Ultra-sensitive one-dimensional phononic crystals temperature sensor: theoretical optimization

Abstract

Abstract The present study intends to solve the problem of low-temperature sensitivity of most conventional period materials. A solid/solid one-dimensional phononic crystal design is proposed as a pragmatic thermal sensor. Here, each unit cell of the proposed phononic crystal sensor is designed from epoxy and concrete. In this structure, irregularity in layers’ arrangement results in the generation of resonant peaks at the transmission spectrum. The irregularity is introduced to the system by stacking two mirror phononic crystals to form a whole symmetric phononic crystal design. Thermal variations lead to significant changes in Young’s modulus of concrete and epoxy; consequently, transmission spectra and local resonant peaks are shifted as well.
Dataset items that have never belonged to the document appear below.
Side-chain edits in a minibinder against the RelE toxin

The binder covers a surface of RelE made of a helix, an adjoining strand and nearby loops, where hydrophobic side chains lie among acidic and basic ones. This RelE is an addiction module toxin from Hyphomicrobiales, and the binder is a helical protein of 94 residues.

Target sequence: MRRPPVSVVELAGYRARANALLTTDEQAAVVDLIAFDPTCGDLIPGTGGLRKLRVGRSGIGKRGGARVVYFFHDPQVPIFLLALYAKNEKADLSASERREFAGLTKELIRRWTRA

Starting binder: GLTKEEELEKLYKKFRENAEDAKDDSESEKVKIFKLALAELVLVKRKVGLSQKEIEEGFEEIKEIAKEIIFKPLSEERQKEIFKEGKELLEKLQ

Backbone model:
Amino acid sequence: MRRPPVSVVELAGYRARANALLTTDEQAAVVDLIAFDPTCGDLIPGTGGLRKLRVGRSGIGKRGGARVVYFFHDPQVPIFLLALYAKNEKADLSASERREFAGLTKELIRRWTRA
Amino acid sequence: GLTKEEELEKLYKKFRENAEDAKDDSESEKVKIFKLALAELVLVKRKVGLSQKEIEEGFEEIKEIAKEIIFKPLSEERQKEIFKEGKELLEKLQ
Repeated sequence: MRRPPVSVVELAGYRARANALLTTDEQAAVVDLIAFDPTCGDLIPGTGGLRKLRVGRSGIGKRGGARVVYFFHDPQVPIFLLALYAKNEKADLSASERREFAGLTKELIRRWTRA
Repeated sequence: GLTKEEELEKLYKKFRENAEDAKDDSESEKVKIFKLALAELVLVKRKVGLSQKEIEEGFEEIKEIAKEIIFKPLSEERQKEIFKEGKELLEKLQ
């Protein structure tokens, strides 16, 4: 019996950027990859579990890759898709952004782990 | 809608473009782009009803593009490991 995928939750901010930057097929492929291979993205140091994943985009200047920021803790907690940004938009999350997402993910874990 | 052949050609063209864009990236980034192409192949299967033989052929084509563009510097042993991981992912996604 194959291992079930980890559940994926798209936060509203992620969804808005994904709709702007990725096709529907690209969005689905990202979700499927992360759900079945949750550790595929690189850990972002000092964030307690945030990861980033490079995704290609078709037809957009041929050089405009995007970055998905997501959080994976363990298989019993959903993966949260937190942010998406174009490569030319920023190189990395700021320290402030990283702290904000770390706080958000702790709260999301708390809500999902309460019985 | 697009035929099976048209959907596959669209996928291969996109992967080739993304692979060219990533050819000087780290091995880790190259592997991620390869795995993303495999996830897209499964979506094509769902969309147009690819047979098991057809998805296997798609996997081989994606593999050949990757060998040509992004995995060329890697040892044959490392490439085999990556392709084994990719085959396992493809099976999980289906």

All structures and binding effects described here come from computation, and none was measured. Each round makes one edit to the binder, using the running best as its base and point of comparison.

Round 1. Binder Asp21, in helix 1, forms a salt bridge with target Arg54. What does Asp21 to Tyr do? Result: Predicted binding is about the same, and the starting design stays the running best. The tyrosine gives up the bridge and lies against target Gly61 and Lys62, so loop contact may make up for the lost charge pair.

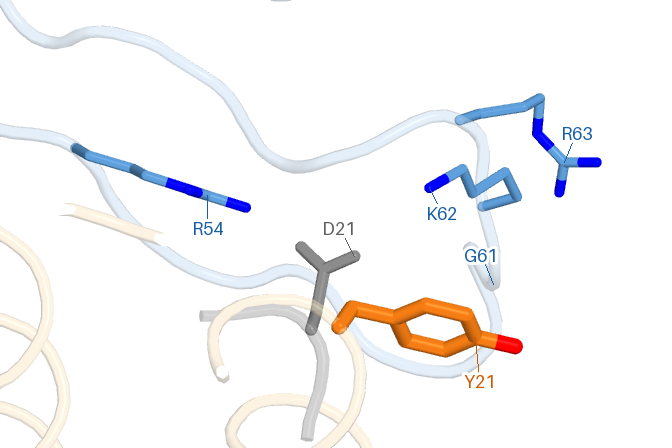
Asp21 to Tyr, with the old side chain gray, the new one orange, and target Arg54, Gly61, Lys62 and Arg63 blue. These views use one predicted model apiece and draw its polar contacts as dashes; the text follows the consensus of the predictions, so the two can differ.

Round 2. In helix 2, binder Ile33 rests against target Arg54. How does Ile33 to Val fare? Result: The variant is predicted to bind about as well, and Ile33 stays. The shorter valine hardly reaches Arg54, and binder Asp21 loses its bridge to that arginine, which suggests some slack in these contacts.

Firstly, the band gap changes, and sensor performance were investigated under different conditions such as the incident angle and the number of unit cells to get the optimum parameters. Meanwhile, promising results have been obtained, with increasing the incident angle, the sensitivity increases exponentially till it reaches 1.5 × 103 Hz/°C at an incident angle = 18°. Also, with increasing the temperature from 25 to 100 °C, the sensitivity increases dramatically from 188.8 to 362.4 Hz/°C, respectively. In addition, the largest value of Q-factor was investigated at periodicity number = 4. Moreover, in this regard, the Q-factor has the value of 3708 at 25 °C and it reaches to the value of 896.6 at 100 °C. That is to say, the obtained results may be useful in designing thermal sensors with a high sensitivity value.